*WORK REQUIRED*. Retype only the lines below from the one with "# Nanobody substitutions against cingulin" to the one with "## Leu32Gly and Ser101Lys", inclusive, skipping every image.

---------- DATASET EXTRACT ----------

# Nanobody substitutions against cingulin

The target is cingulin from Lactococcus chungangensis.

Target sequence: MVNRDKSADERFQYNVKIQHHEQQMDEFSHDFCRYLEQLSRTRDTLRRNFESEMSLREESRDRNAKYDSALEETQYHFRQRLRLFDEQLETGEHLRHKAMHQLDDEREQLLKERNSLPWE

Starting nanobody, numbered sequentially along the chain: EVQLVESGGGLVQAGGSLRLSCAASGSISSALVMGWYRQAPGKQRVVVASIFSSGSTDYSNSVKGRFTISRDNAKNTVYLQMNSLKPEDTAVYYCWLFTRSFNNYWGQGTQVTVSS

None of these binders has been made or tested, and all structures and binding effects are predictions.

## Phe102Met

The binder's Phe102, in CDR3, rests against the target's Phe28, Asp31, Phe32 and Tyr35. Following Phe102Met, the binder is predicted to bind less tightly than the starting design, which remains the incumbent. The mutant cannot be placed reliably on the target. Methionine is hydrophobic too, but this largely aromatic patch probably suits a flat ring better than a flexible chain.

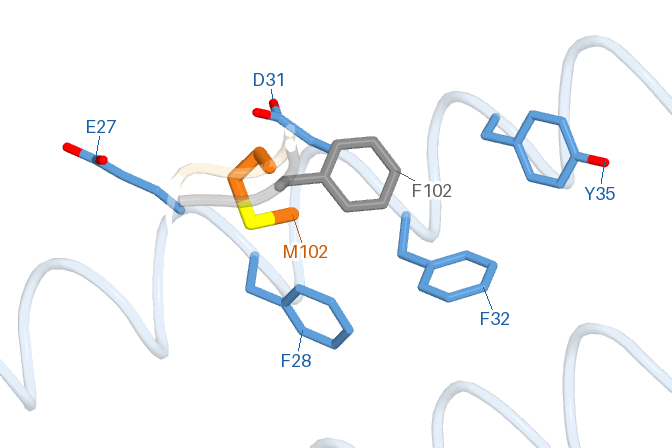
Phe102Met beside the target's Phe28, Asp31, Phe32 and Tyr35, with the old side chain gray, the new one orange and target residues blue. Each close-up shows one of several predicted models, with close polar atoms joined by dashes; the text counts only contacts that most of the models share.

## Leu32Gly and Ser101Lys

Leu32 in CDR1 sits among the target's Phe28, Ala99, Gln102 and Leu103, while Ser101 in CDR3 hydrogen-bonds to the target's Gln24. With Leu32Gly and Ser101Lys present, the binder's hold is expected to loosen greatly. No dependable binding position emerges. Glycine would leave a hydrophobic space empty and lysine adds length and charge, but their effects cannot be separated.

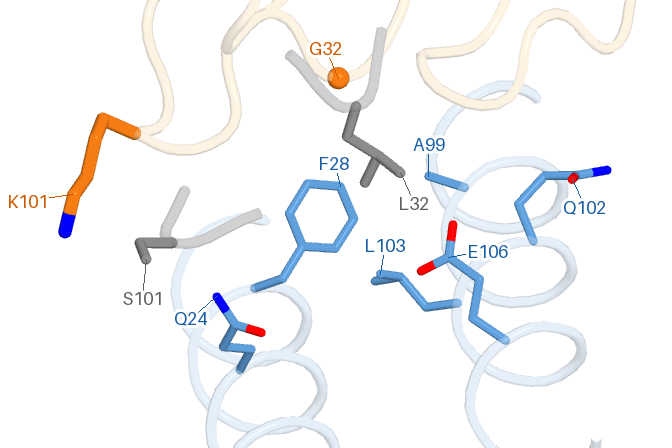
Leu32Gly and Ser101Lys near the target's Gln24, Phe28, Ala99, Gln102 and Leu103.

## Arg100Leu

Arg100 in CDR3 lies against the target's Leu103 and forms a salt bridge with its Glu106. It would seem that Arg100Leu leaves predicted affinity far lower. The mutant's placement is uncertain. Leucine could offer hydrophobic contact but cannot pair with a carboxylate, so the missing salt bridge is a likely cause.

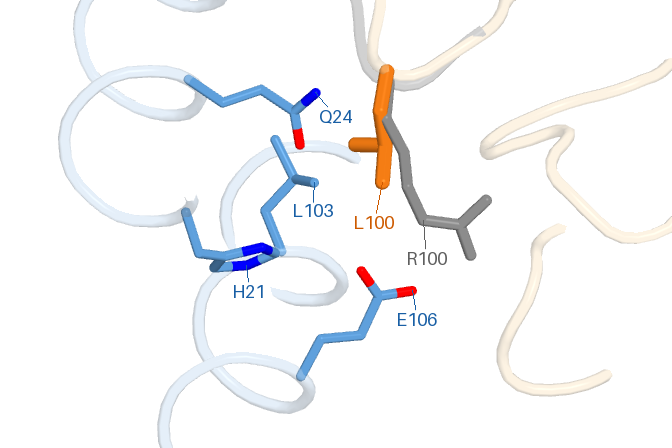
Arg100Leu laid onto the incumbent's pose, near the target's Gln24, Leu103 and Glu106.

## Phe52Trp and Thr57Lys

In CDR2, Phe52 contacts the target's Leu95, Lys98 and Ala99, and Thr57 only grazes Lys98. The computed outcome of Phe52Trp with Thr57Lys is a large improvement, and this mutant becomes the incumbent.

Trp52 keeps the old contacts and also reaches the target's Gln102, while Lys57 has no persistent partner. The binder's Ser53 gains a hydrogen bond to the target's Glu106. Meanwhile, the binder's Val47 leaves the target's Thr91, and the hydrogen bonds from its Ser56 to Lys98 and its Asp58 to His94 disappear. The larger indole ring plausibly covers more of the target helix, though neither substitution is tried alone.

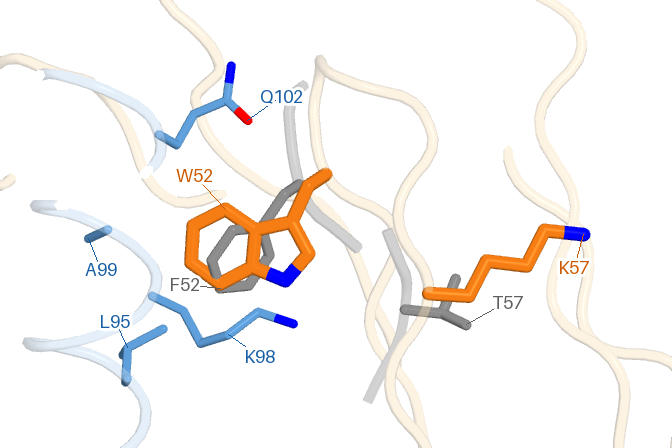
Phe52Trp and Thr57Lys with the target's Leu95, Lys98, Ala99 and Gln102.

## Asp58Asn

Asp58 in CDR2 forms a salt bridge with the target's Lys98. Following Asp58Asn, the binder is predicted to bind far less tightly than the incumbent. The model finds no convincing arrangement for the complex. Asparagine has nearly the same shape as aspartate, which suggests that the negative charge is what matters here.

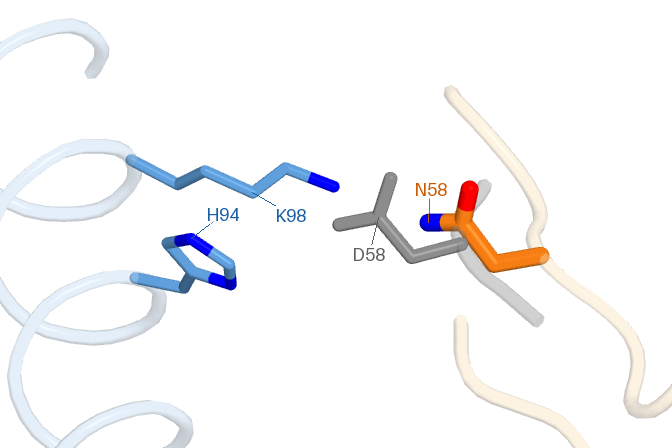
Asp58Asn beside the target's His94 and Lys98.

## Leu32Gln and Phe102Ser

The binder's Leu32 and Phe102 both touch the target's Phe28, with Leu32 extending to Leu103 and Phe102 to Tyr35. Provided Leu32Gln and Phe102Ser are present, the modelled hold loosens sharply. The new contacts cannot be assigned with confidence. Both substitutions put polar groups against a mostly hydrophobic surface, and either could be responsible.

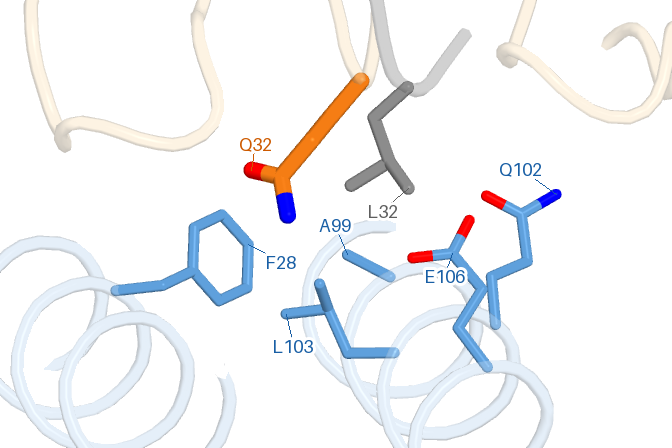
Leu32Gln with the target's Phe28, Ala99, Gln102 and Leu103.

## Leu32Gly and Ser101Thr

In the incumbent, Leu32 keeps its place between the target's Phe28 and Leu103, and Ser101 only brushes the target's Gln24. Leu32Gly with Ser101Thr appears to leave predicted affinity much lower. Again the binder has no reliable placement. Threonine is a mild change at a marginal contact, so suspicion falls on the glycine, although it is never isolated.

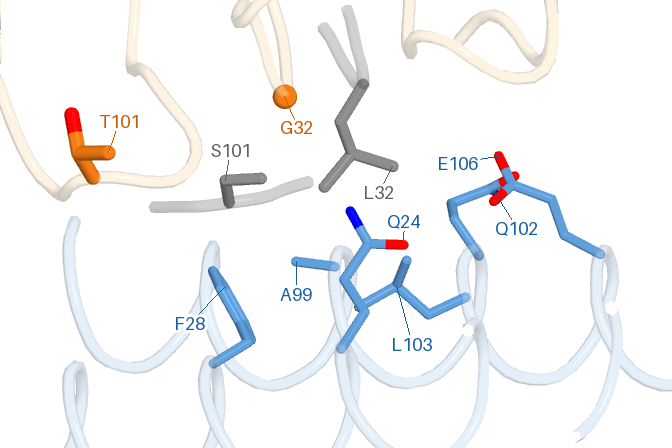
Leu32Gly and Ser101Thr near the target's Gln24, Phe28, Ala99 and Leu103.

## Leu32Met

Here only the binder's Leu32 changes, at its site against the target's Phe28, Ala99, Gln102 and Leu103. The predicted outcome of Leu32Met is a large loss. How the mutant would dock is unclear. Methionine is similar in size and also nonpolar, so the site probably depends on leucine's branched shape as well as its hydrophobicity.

----------
---------- DATASET EXTRACT ----------

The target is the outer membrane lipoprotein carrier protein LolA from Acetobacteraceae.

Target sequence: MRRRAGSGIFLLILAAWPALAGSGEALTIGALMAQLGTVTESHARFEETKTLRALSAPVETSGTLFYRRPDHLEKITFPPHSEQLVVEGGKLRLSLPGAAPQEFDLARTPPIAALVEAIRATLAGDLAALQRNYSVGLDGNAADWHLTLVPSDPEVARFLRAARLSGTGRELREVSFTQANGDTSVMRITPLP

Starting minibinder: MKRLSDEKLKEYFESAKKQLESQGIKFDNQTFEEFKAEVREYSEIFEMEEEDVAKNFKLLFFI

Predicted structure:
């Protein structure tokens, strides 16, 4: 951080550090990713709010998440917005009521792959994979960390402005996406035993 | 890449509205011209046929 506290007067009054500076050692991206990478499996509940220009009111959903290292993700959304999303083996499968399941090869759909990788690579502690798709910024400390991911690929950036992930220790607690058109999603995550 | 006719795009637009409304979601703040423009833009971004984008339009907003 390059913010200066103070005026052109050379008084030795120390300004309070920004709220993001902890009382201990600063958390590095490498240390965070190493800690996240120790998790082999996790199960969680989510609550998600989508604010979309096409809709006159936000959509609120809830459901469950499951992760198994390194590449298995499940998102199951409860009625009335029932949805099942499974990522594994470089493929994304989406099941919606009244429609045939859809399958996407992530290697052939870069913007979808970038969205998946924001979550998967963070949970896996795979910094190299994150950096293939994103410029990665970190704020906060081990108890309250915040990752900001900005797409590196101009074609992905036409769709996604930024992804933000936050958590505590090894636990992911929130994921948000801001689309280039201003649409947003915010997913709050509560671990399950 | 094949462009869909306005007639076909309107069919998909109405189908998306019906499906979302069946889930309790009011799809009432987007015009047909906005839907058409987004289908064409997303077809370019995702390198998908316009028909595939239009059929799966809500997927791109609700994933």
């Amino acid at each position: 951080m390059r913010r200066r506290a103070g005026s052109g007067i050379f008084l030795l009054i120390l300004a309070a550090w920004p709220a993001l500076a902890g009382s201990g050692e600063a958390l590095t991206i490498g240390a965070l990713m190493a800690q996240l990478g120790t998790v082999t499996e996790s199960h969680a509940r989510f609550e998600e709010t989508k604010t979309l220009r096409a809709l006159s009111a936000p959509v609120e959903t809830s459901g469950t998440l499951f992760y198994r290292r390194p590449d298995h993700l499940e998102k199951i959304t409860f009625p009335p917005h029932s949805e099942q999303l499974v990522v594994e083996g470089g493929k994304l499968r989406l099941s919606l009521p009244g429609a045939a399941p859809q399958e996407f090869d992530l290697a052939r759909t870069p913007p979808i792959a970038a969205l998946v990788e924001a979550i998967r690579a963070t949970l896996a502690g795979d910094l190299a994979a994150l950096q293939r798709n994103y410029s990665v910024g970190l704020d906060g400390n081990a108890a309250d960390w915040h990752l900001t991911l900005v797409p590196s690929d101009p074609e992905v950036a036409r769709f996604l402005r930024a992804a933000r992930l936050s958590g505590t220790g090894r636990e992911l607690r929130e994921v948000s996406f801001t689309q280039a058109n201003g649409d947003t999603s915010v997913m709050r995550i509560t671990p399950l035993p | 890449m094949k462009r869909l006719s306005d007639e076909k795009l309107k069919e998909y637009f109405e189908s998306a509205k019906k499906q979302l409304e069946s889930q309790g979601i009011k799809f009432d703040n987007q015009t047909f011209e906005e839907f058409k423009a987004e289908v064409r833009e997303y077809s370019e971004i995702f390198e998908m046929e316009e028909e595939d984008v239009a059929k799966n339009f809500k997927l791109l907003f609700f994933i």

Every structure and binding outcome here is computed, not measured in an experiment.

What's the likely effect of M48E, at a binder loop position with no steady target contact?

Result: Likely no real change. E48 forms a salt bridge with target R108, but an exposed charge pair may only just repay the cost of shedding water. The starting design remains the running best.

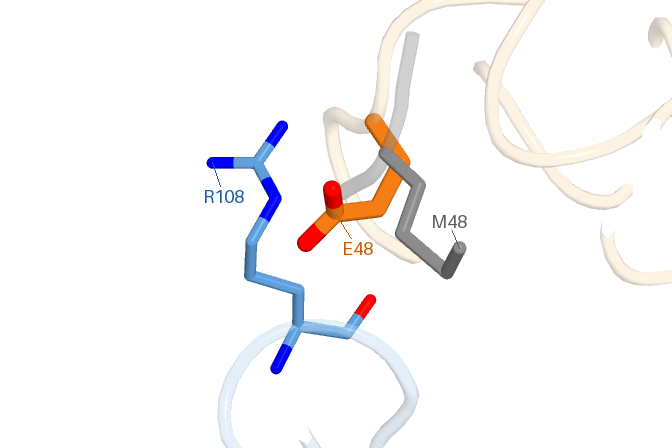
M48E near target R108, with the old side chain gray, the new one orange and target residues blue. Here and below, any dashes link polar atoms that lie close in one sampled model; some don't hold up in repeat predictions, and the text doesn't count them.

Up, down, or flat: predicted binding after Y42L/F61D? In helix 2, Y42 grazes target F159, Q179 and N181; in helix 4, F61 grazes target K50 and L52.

----------
---------- DATASET EXTRACT ----------

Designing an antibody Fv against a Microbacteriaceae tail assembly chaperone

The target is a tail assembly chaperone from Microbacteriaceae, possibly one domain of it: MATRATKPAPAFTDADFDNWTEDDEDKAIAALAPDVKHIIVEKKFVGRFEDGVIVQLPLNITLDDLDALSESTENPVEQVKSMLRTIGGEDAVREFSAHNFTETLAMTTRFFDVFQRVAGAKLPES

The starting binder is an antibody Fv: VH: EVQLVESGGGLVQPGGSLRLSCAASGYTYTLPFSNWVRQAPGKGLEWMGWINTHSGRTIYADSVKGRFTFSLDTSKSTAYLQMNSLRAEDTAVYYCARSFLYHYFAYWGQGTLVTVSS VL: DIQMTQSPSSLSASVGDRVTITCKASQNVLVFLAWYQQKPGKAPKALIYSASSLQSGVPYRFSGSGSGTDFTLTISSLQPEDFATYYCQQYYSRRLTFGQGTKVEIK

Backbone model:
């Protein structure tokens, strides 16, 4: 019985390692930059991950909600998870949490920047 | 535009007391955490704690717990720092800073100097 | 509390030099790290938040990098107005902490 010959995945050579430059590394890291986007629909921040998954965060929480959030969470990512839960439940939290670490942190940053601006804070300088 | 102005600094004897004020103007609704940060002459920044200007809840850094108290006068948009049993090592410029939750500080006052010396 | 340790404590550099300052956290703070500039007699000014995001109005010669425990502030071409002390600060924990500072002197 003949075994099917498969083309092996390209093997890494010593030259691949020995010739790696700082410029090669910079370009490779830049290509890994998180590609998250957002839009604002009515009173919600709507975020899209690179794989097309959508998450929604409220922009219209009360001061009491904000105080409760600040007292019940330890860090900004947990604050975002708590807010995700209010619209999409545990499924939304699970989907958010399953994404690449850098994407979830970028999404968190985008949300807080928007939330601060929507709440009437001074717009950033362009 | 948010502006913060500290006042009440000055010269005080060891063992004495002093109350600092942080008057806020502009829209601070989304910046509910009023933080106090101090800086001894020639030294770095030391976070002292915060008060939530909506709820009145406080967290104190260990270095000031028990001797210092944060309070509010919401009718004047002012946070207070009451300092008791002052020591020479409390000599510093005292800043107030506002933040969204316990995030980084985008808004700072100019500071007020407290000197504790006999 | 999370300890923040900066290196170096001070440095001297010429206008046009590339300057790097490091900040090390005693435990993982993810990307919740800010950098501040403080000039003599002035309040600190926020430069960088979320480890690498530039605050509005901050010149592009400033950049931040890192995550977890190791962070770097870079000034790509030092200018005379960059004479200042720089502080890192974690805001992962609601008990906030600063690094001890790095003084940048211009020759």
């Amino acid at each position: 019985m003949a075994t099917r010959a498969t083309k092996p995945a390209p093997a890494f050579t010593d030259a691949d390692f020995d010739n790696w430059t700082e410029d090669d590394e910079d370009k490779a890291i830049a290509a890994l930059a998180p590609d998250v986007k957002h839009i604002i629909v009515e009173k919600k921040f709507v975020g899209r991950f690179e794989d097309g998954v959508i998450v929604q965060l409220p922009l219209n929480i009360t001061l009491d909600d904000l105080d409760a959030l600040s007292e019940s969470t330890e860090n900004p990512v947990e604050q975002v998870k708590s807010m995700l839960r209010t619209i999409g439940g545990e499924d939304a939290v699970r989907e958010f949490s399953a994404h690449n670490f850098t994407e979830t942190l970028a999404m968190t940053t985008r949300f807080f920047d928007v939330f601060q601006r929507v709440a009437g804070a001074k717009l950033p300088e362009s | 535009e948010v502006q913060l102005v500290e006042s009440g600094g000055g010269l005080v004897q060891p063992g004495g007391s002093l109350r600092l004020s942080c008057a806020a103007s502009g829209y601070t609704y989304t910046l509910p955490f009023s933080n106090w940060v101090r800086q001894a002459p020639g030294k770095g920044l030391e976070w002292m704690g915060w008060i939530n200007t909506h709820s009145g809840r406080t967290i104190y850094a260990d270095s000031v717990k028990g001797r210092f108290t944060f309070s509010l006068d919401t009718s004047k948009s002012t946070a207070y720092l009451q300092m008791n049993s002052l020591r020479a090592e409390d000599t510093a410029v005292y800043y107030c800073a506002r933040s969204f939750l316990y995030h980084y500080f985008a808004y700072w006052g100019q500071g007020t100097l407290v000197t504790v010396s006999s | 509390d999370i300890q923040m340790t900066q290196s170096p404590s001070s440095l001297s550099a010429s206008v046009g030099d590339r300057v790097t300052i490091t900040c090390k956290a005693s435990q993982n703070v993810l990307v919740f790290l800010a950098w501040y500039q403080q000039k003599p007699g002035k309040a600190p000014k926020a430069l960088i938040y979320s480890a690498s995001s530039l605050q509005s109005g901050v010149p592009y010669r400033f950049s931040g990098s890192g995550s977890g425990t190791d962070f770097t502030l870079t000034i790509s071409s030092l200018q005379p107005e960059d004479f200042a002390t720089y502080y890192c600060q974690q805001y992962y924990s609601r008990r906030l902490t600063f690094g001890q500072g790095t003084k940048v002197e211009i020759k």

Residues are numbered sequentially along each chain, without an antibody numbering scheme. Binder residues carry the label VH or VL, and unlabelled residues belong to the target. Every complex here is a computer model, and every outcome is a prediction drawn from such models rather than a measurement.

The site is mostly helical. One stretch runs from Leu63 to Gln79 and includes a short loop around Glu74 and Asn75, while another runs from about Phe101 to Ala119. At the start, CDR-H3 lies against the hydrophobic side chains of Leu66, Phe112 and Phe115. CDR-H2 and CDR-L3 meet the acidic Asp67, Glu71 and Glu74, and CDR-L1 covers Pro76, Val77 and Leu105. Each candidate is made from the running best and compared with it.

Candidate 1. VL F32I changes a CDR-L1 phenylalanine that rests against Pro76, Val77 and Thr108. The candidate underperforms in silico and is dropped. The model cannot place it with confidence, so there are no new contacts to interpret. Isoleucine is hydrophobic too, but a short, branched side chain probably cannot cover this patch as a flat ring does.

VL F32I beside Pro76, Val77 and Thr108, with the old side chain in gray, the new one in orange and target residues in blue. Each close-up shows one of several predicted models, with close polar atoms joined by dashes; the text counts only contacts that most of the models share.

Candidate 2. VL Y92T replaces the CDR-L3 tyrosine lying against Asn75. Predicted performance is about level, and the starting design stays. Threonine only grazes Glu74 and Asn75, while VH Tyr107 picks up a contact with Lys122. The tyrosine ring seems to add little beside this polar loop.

----------

*ANSWER AREA*.
# Nanobody substitutions against cingulin

The target is cingulin from Lactococcus chungangensis.

Target sequence: MVNRDKSADERFQYNVKIQHHEQQMDEFSHDFCRYLEQLSRTRDTLRRNFESEMSLREESRDRNAKYDSALEETQYHFRQRLRLFDEQLETGEHLRHKAMHQLDDEREQLLKERNSLPWE

Starting nanobody, numbered sequentially along the chain: EVQLVESGGGLVQAGGSLRLSCAASGSISSALVMGWYRQAPGKQRVVVASIFSSGSTDYSNSVKGRFTISRDNAKNTVYLQMNSLKPEDTAVYYCWLFTRSFNNYWGQGTQVTVSS

None of these binders has been made or tested, and all structures and binding effects are predictions.

## Phe102Met

The binder's Phe102, in CDR3, rests against the target's Phe28, Asp31, Phe32 and Tyr35. Following Phe102Met, the binder is predicted to bind less tightly than the starting design, which remains the incumbent. The mutant cannot be placed reliably on the target. Methionine is hydrophobic too, but this largely aromatic patch probably suits a flat ring better than a flexible chain.

Phe102Met beside the target's Phe28, Asp31, Phe32 and Tyr35, with the old side chain gray, the new one orange and target residues blue. Each close-up shows one of several predicted models, with close polar atoms joined by dashes; the text counts only contacts that most of the models share.

## Leu32Gly and Ser101Lys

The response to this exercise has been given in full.